A layered exploration of Passino's (2002) Bacterial Foraging Optimization (BFO) — this tab isolates the cell-to-cell signaling and chemotaxis that drive each individual bacterium. Tab ② extends the same mechanics to 2-D. Tab ③ adds reproduction and elimination-dispersal to complete the full algorithm.
Cell-to-cell communication is implemented with attractants and repellants that diffuse into the surrounding space. Each bacterium emits an attractant Ja (positive Gaussian, above axis) and a repellant Jr (negative Gaussian, below axis). Their sum Jcc creates a ring of preferred separation: short-range repulsion fading to moderate-range attraction. This emergent spacing is BFO's key ecological advantage over algorithms like PSO — bacteria maintain population diversity automatically through mutual repulsion, without a separate crowding or niching mechanism.

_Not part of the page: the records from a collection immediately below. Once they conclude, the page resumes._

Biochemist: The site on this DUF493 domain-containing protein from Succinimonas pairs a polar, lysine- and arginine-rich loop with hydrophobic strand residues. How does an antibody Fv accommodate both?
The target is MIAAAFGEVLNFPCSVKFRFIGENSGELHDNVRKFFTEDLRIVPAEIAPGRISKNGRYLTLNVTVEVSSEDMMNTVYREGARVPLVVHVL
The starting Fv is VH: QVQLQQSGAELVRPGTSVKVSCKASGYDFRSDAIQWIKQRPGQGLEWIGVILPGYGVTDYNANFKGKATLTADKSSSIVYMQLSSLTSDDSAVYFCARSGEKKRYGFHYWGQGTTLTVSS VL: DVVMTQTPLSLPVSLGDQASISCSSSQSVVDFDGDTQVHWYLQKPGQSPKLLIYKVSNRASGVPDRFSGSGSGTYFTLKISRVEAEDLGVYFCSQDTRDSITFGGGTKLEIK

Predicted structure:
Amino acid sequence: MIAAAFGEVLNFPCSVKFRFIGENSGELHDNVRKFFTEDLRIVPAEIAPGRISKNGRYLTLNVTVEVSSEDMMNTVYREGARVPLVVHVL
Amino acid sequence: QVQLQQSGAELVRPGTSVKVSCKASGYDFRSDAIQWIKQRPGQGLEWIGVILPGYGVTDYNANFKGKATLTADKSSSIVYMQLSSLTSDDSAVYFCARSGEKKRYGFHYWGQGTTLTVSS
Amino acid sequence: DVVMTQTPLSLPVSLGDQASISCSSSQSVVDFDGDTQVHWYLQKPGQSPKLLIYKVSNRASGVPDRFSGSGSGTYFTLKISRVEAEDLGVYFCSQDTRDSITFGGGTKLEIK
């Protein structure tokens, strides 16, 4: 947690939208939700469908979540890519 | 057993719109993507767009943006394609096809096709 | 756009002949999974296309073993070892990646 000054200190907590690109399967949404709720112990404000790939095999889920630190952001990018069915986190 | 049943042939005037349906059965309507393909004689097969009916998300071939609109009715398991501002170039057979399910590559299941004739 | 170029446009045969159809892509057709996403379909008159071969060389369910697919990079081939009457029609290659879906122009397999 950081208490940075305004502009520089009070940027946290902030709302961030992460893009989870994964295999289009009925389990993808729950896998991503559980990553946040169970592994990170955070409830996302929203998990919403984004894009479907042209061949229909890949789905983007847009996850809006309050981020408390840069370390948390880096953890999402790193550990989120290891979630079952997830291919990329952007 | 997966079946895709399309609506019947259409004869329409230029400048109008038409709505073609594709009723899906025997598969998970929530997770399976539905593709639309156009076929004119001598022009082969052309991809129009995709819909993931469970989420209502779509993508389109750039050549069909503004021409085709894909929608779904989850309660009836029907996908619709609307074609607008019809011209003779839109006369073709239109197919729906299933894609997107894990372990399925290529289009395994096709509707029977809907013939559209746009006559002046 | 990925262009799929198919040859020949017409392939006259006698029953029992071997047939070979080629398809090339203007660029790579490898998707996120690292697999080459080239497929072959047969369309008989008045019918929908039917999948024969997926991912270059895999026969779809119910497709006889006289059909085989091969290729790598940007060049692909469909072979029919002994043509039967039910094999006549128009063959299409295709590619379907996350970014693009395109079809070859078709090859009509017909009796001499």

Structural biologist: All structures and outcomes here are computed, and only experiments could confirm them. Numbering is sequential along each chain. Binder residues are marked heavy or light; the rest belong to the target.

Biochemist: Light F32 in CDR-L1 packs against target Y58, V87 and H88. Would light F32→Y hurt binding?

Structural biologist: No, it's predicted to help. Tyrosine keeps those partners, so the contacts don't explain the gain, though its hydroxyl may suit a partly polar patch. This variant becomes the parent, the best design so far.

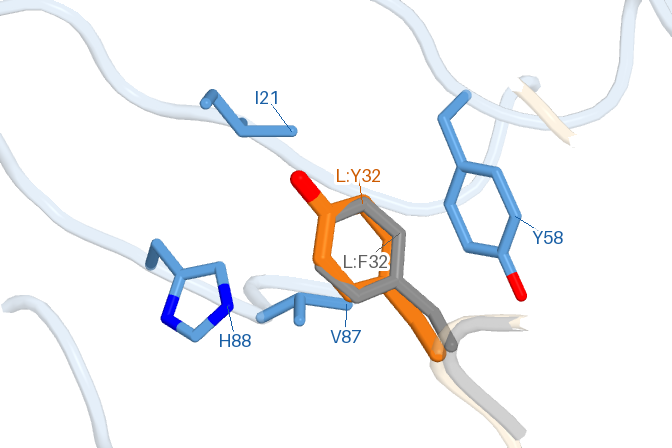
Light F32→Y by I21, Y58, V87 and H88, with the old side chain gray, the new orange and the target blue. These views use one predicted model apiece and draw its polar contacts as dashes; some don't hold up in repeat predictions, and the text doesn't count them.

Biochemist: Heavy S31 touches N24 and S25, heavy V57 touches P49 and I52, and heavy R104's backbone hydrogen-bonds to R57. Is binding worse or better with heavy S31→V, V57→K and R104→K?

Drag the fixed bacteria (●) or the mobile bacterium (◆ m). Enable the nutrient gradient to add an environmental reward Jenv; toggle all mobile to let every bacterium chemotax simultaneously. In all-mobile mode each bacterium navigates its own personal Jtotal (excluding its own self-signal), so the stable configuration is a Nash equilibrium: no individual can improve by moving given the others' positions. Enable all landscapes to see each agent's private Jtotal curve and observe why their peaks differ.